イスラム教の断食月、ラマダン終了間近のまっ昼間に到着した為、食べ物を売ってる店など
空いてるはずもなく、かなりの空腹状態ではあったが、じっとしてても腹は埋まらんし、
とりあえず、ホテルでちょっと休んだ後、街中に出てみた。
人がいない・・・。
車はちょびちょび通っているが、歩いている人が全くいない。歩いても歩いても誰に
も会わない。
こんなSFチックな町で俺1人。
理由は全くわからんが、段々妙に感覚が鋭くなってきて、道沿いの家の中にいる人の
気配などが感じられるようになってきて、歩いている間中、鳥肌が立っていた。
とても怖くなってきた。これは本当に怖い。近くに人の気配がしてるのに姿が全く見えない
感覚というやつは。
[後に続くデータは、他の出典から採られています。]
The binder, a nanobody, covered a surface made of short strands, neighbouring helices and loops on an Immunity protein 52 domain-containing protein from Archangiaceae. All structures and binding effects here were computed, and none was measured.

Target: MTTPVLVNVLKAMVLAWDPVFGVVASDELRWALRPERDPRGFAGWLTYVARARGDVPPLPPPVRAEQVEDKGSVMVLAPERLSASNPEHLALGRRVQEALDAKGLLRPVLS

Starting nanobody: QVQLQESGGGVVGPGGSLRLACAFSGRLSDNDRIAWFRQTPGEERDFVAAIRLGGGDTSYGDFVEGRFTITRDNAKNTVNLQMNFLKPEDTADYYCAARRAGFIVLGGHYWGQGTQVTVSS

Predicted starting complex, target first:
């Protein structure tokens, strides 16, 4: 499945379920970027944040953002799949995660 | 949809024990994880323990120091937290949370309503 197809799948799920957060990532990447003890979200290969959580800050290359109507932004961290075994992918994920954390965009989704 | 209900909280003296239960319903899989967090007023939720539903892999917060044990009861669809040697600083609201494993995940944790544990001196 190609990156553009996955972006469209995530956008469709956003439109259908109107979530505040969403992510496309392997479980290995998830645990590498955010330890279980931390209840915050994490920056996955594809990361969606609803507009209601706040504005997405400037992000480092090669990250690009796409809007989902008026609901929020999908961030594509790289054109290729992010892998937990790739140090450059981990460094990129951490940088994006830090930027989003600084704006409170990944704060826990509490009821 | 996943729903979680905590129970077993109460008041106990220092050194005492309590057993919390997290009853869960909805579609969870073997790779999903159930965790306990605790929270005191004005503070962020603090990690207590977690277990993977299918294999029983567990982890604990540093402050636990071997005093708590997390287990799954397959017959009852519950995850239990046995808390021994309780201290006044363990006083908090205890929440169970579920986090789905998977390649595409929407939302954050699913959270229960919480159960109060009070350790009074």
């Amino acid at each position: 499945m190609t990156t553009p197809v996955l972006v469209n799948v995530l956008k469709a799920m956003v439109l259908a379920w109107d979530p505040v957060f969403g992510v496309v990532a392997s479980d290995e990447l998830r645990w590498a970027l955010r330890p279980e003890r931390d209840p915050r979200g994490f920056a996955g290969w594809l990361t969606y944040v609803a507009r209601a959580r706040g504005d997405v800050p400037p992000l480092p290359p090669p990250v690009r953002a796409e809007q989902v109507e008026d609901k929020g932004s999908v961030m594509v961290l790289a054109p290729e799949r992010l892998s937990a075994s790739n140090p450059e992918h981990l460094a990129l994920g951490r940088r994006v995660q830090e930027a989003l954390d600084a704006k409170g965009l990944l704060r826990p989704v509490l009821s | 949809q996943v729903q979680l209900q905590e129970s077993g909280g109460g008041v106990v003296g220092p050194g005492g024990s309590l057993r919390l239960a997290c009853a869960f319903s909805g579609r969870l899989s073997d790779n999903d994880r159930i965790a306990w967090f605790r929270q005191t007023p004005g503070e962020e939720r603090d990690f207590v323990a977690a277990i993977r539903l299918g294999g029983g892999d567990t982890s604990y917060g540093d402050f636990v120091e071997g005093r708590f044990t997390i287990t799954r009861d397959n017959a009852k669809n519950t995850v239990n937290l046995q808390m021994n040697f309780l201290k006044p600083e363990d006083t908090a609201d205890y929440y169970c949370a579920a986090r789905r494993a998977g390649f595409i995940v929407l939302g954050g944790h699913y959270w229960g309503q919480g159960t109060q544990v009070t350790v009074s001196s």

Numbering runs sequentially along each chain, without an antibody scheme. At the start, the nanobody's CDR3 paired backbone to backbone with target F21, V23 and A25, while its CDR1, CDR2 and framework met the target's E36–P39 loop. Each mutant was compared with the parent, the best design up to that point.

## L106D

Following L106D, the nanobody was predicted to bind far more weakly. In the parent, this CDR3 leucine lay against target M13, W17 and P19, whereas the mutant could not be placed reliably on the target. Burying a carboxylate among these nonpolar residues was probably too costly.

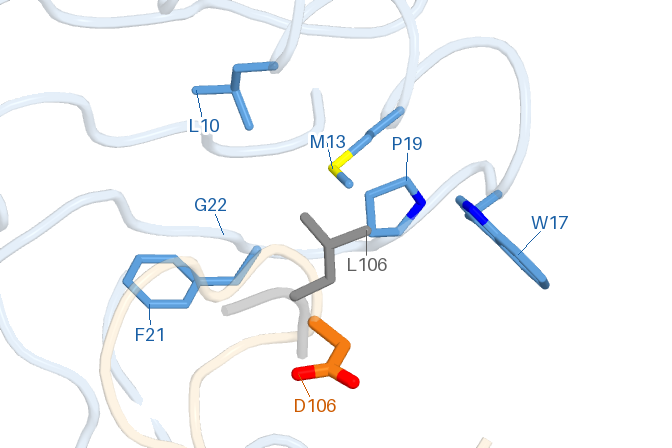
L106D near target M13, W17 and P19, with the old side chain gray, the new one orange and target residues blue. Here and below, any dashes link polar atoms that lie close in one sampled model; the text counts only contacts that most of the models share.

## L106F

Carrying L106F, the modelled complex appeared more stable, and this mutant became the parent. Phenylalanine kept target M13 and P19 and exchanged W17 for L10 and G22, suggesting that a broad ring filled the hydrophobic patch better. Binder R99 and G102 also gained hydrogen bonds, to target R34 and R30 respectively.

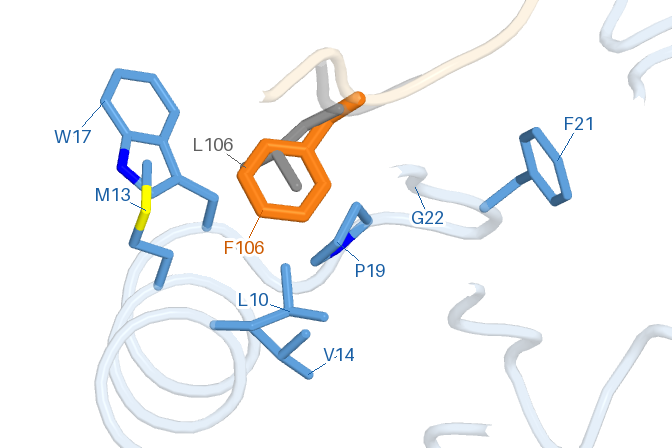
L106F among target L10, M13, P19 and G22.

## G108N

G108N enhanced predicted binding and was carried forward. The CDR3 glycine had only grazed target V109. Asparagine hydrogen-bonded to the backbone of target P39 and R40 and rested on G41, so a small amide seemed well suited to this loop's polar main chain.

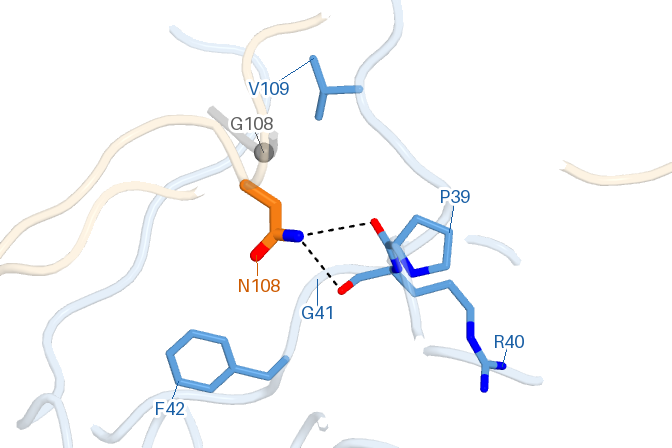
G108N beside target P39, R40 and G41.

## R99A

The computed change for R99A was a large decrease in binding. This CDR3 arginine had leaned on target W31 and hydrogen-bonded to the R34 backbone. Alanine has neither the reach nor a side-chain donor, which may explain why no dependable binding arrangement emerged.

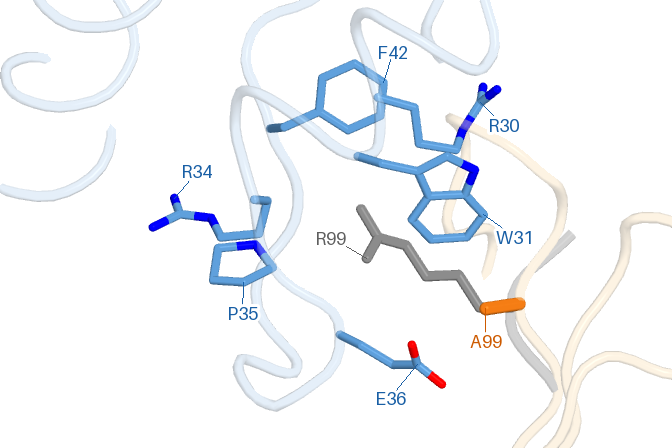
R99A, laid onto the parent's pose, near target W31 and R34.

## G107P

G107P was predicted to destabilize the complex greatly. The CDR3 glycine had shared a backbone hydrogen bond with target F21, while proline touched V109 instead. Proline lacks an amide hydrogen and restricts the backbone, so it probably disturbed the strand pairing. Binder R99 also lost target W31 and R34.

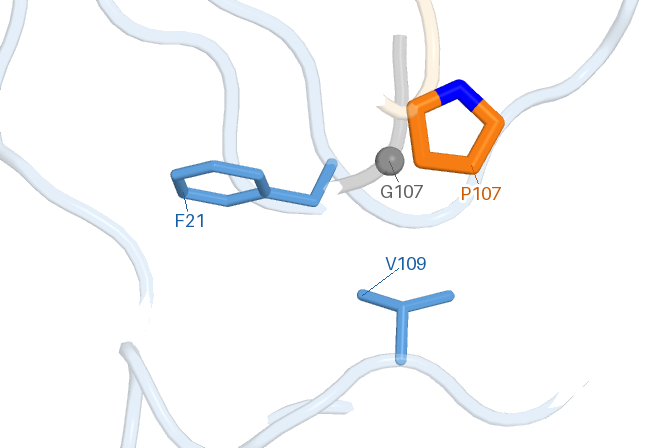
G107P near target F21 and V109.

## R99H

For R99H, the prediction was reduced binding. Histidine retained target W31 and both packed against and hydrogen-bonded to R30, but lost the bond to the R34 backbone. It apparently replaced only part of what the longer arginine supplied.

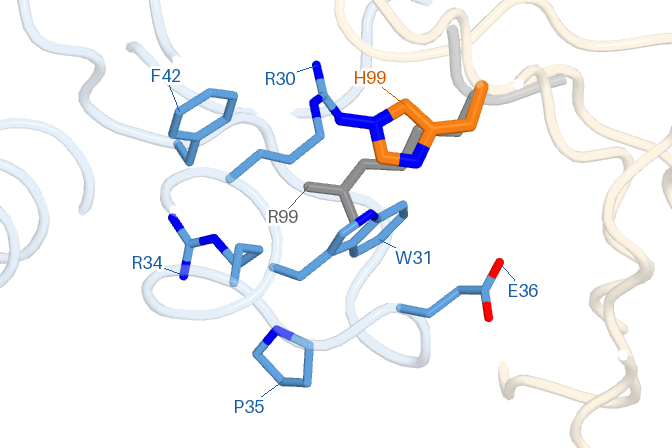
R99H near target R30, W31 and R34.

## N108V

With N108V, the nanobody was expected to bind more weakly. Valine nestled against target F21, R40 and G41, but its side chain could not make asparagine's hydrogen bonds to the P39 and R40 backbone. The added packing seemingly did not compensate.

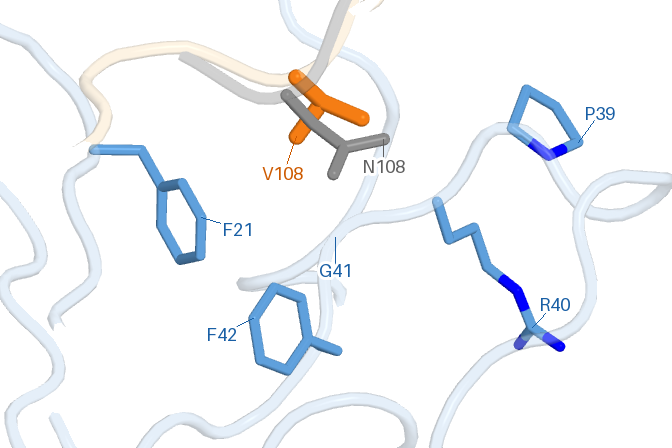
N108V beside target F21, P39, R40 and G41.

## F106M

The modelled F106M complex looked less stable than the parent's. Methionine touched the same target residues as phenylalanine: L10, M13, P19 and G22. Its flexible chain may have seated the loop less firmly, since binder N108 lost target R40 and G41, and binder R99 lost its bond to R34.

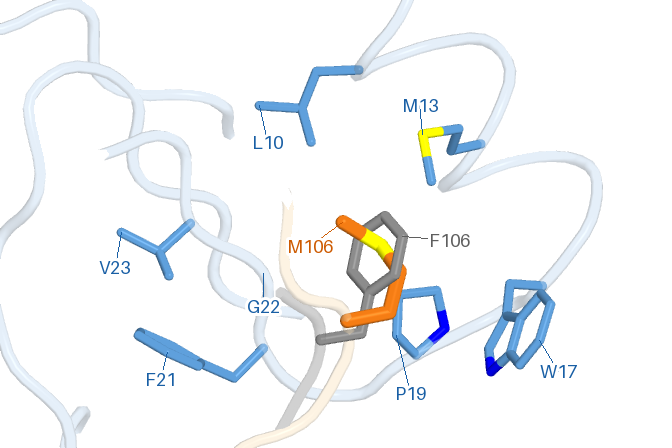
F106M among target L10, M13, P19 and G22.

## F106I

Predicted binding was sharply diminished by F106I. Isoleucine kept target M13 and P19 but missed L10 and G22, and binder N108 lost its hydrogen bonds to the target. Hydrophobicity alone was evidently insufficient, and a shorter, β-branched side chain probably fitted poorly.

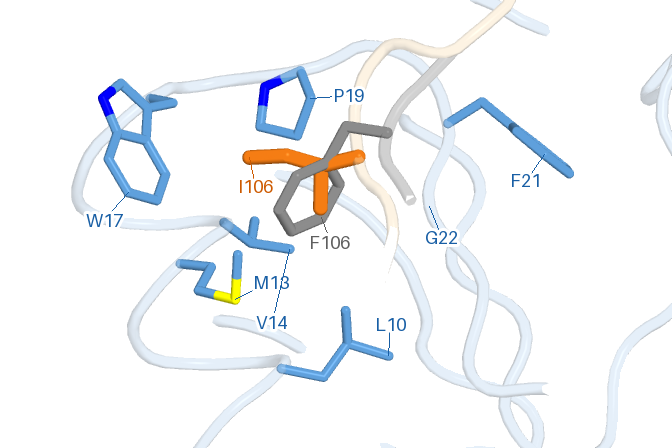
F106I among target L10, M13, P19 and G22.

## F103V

こんな感覚が生まれたのは、今までの人生の中ではこの時だけだ。
SF映画で見知らぬ惑星に不時着した主人公とか、無人島に漂着した主人公とか、
変な洋館に入ったホラー映画の主人公、っていうのも最初はこんな気分なんじゃ
ないのか。・・・違うかもしれん。
ところがしばらくこの状態が続いている間に、鳥肌は立ったままで怖さが一段落
すると、今度は、この星には自分1人しかいないような錯覚、何をやっても誰も
見てない事が快感に変わりつつあった(ちょっと突き抜けてしまった状態)。
普段なら撮れそうにない場所の写真を撮りまくる(ここには載せないが。)
しかもウォークマン片手に町を歌いながら歩いている。
一線を越える事の恐ろしさを知る。
日が沈みかけてきて、このままだと発狂しそうな気がしてきたので、とりあえずホテルに帰る。
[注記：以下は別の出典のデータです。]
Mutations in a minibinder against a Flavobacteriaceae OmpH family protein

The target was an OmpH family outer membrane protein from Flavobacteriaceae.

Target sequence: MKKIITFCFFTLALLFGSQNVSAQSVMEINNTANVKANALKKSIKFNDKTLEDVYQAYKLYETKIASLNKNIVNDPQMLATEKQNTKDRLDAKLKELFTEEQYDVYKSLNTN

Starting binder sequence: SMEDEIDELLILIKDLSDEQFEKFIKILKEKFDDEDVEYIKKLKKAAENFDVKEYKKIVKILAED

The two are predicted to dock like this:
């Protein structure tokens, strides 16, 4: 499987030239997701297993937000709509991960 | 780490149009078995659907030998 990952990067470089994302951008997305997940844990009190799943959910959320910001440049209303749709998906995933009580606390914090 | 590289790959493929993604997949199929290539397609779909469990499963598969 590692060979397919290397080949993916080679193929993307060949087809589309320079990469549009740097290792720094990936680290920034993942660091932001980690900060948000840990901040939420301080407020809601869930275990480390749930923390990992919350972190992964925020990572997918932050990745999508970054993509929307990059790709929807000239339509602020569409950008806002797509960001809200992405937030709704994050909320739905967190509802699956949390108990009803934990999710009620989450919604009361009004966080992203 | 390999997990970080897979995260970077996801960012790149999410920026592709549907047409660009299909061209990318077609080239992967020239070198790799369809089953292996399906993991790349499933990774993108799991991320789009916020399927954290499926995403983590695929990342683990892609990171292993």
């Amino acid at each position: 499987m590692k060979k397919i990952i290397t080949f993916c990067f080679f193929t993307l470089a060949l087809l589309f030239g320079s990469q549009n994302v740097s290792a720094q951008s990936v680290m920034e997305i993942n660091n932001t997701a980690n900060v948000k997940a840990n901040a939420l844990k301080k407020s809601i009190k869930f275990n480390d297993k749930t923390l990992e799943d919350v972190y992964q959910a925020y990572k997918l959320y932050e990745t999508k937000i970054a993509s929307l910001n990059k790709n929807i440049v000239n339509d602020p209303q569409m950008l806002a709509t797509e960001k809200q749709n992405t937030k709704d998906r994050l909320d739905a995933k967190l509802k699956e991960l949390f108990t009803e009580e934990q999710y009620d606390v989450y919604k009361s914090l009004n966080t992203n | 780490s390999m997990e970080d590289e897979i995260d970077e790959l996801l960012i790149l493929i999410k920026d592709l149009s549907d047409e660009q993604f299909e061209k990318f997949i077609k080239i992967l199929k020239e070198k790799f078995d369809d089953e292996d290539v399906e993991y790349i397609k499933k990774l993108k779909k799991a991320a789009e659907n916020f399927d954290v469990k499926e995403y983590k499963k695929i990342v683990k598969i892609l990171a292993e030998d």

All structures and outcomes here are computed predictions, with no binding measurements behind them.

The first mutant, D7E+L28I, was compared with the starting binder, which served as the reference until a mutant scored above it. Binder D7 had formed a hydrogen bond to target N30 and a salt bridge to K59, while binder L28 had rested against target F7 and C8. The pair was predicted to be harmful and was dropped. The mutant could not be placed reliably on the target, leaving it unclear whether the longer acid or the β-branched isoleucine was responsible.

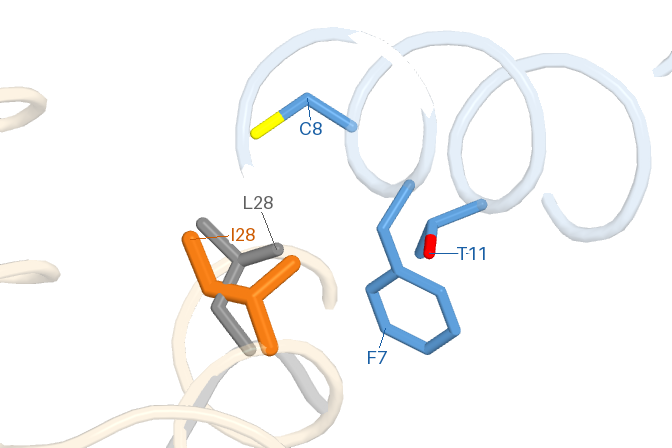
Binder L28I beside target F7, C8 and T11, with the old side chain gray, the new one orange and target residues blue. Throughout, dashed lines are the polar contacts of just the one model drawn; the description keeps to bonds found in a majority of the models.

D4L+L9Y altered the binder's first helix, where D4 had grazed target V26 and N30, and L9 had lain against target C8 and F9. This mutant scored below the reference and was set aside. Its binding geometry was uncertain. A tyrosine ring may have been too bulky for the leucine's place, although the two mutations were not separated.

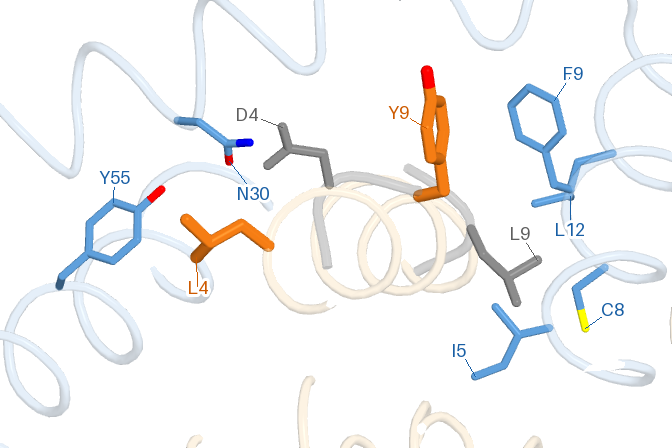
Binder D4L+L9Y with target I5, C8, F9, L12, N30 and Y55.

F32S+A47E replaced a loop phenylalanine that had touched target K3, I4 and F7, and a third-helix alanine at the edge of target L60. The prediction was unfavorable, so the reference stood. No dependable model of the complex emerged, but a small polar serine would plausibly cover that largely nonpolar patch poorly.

と、帰り道で第一通行人発見。最初にここで人とすれ違った時も怖かった。
ここでこの人に何されても誰も見ていない。逆もあるか。こいつ、殺せたな。
ホテルに戻って休憩し、心を落ち着けた。外が暗くなってきていて、ふと外を見ると、さっき
までの事が現実じゃなかったかのように、人がわらわら現れていた。日没とともに断食が
終わるというのはこういう事だと体で感じていた。
店も開き始めたようで、完全にに日が沈んだ後、再度外に出る事にした。かなりの人出。
市場も開いたのでふらつく。みんな人はよさそうだ。
市場で「TINTIN IN OMAN」なる大胆な文字と何故か可愛い男の子の絵が描かれた
Tシャツを発見した。一度声に出して「ち、ちん・・・」と読んでみた後、土産用に即買いした。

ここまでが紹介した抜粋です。